Chapnews – Ekonomi – Menteri Keuangan Purbaya Yudhi Sadewa melontarkan kritik pedas terhadap manajemen penonaktifan peserta Penerima Bantuan Iuran Jaminan Kesehatan (PBI JK) yang telah menimbulkan gelombang keresahan publik. Polemik ini mencuat setelah lonjakan drastis penghapusan data peserta pada Februari 2026, yang mencapai angka mengejutkan 11 juta orang.
Oleh Anggie Ariesta, chapnews.id | Senin, 09 Februari 2026

Dalam rapat kerja bersama Komisi VIII, IX, dan XI DPR RI, Purbaya menyebut fenomena ini sebagai "kejutan operasional" yang gagal dikelola. Ia menyoroti betapa signifikan angka 11 juta tersebut, yang hampir mencapai 10 persen dari total 98 juta peserta PBI JK.
"Kenapa tiba-tiba ramai di bulan Februari tahun ini menurut dugaan kami, karena sedemikian besar orang yang terpengaruh dan mereka tidak tahu bahwa mereka sudah tidak masuk dalam daftar lagi. Kalau 10 persen kena kan kerasa tuh, kalau 1 persen enggak ribut orang-orang. Begitu 10 (persen), hampir yang sakit tuh hampir semuanya kena tuh dugaan saya ya," ungkap Purbaya di Kompleks Parlemen, Senin (9/2/2026).
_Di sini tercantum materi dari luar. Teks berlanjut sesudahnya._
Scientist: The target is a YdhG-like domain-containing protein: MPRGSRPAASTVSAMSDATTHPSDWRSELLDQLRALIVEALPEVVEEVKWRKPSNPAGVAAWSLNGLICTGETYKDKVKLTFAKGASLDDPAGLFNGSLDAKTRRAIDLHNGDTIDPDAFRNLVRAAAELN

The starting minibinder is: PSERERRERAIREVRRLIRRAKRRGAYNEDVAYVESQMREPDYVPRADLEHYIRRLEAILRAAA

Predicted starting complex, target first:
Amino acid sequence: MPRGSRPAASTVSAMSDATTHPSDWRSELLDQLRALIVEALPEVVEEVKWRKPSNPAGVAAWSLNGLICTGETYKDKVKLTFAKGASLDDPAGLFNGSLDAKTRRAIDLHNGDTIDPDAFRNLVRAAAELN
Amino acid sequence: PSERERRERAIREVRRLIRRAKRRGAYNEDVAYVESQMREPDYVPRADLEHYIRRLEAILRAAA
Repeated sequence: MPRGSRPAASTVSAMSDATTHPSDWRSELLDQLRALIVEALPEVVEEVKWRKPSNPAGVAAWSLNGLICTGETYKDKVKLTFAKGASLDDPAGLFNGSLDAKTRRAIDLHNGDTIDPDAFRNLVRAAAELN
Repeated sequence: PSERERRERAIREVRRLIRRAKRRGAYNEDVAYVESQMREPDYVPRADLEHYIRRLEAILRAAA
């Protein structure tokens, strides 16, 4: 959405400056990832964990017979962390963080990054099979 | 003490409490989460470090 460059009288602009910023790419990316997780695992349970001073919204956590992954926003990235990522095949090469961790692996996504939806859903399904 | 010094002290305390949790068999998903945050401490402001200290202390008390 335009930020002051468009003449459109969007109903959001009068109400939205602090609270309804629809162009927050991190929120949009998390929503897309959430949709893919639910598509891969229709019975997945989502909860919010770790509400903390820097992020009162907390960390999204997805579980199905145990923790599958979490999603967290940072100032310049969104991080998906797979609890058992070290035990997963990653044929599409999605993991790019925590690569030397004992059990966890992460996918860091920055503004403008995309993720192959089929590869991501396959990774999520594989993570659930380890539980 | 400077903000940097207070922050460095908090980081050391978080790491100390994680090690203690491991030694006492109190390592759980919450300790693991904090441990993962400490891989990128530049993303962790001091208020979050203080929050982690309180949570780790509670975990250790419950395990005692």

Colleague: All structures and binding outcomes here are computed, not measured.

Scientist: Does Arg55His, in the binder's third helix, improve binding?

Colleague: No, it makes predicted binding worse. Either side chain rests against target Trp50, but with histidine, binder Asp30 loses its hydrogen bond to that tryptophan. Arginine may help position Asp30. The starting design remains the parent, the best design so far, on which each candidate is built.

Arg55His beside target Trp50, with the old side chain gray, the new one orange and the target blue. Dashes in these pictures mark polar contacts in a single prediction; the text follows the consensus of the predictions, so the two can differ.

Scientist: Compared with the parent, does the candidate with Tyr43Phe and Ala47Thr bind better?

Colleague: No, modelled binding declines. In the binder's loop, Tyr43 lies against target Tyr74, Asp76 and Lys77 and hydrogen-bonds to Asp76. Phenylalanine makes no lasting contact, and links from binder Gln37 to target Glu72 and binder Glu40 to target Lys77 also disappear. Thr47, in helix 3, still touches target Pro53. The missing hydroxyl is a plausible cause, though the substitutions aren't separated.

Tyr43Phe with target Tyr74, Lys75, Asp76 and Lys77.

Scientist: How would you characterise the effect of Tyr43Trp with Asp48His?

Purbaya menyatakan keheranannya atas situasi ini. Meskipun alokasi anggaran negara untuk program Jaminan Kesehatan Nasional (JKN) tidak mengalami pengurangan, namun justru memicu kericuhan di tengah masyarakat. Ia menegaskan bahwa kondisi ini merugikan pemerintah secara signifikan, baik dari segi citra maupun efektivitas layanan.
"Uang yang saya keluarkan sama, enggak berubah, kenapa keributannya beda. Saya rugi banyak, Pak. Ke depan tolong dibetulin," tegasnya, menyoroti kerugian besar yang ditanggung pemerintah.
Ia menegaskan bahwa akar permasalahan bukan terletak pada ketersediaan dana, melainkan pada kelemahan operasional, manajemen, serta minimnya sosialisasi. Untuk menghindari "kejutan" yang merugikan masyarakat miskin yang sangat bergantung pada layanan medis, Menteri Keuangan mengusulkan agar proses penonaktifan tidak dilakukan secara mendadak. Purbaya meminta adanya periode transisi yang memadai, disertai dengan upaya sosialisasi langsung kepada para peserta yang datanya akan dihapus, demi memastikan keberlangsungan layanan dan meminimalisir dampak negatif.